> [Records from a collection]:
◆ ◆ ◆ ◆

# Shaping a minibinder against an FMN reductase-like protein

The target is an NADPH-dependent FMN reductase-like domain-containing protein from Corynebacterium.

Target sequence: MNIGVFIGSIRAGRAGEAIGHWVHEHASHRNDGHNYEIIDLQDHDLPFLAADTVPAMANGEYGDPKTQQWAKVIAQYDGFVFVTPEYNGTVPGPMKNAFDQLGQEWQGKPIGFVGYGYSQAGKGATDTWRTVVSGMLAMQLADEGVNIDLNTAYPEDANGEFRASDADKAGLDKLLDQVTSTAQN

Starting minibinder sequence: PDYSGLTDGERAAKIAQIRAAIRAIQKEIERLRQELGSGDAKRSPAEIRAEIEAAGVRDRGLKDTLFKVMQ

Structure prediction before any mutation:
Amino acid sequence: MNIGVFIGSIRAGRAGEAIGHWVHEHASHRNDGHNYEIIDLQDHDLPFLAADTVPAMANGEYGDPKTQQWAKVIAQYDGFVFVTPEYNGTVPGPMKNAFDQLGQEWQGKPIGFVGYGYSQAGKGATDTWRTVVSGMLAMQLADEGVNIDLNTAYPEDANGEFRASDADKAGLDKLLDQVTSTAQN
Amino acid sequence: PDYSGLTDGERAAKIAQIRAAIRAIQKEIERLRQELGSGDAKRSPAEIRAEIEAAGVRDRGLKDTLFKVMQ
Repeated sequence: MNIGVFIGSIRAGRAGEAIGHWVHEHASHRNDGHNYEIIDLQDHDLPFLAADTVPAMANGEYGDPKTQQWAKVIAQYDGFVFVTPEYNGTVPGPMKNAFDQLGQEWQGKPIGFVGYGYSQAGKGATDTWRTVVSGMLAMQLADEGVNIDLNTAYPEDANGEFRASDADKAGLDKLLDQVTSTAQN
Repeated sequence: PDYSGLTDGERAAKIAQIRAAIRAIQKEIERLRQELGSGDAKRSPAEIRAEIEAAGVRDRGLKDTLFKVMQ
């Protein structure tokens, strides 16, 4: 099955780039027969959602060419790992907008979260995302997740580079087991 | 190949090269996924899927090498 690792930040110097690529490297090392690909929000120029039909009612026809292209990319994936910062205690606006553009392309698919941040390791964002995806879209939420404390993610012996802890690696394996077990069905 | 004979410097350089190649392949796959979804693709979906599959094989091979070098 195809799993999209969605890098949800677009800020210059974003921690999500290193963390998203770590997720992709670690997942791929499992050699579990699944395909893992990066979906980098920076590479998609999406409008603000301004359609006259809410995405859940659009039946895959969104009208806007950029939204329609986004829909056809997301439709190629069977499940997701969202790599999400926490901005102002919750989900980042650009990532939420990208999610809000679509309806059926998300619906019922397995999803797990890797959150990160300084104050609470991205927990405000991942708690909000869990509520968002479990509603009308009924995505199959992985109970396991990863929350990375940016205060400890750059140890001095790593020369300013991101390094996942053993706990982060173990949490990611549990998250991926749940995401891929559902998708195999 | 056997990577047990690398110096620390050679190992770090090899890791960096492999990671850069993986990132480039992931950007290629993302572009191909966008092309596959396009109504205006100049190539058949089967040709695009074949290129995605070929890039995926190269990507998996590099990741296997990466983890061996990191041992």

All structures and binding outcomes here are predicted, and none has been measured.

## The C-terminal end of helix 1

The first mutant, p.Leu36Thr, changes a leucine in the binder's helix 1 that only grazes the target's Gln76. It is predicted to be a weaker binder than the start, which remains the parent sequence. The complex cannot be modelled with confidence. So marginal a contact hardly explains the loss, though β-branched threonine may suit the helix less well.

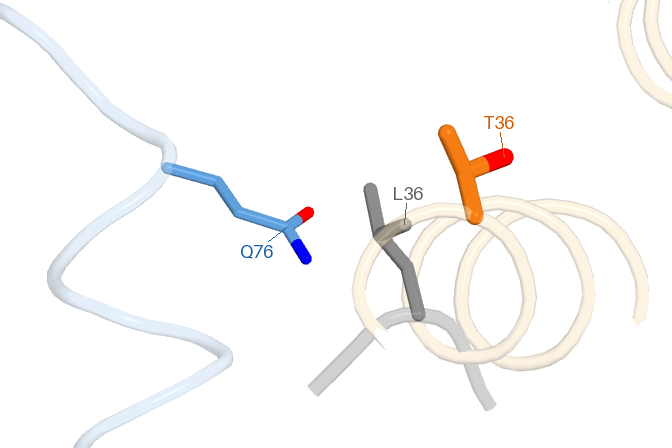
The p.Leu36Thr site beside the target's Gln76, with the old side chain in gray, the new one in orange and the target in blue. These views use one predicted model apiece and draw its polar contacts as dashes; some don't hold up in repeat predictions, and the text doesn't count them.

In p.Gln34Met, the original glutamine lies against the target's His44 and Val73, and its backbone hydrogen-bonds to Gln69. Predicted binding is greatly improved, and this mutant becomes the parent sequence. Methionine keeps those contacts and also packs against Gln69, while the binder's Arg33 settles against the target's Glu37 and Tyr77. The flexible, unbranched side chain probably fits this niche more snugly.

◆ ◆ ◆ ◆

> [What you are asked to do]: List every line above that holds the word "mutant".

> [Response to this exercise]:
The first mutant, p.Leu36Thr, changes a leucine in the binder's helix 1 that only grazes the target's Gln76. It is predicted to be a weaker binder than the start, which remains the parent sequence. The complex cannot be modelled with confidence. So marginal a contact hardly explains the loss, though β-branched threonine may suit the helix less well.
In p.Gln34Met, the original glutamine lies against the target's His44 and Val73, and its backbone hydrogen-bonds to Gln69. Predicted binding is greatly improved, and this mutant becomes the parent sequence. Methionine keeps those contacts and also packs against Gln69, while the binder's Arg33 settles against the target's Glu37 and Tyr77. The flexible, unbranched side chain probably fits this niche more snugly.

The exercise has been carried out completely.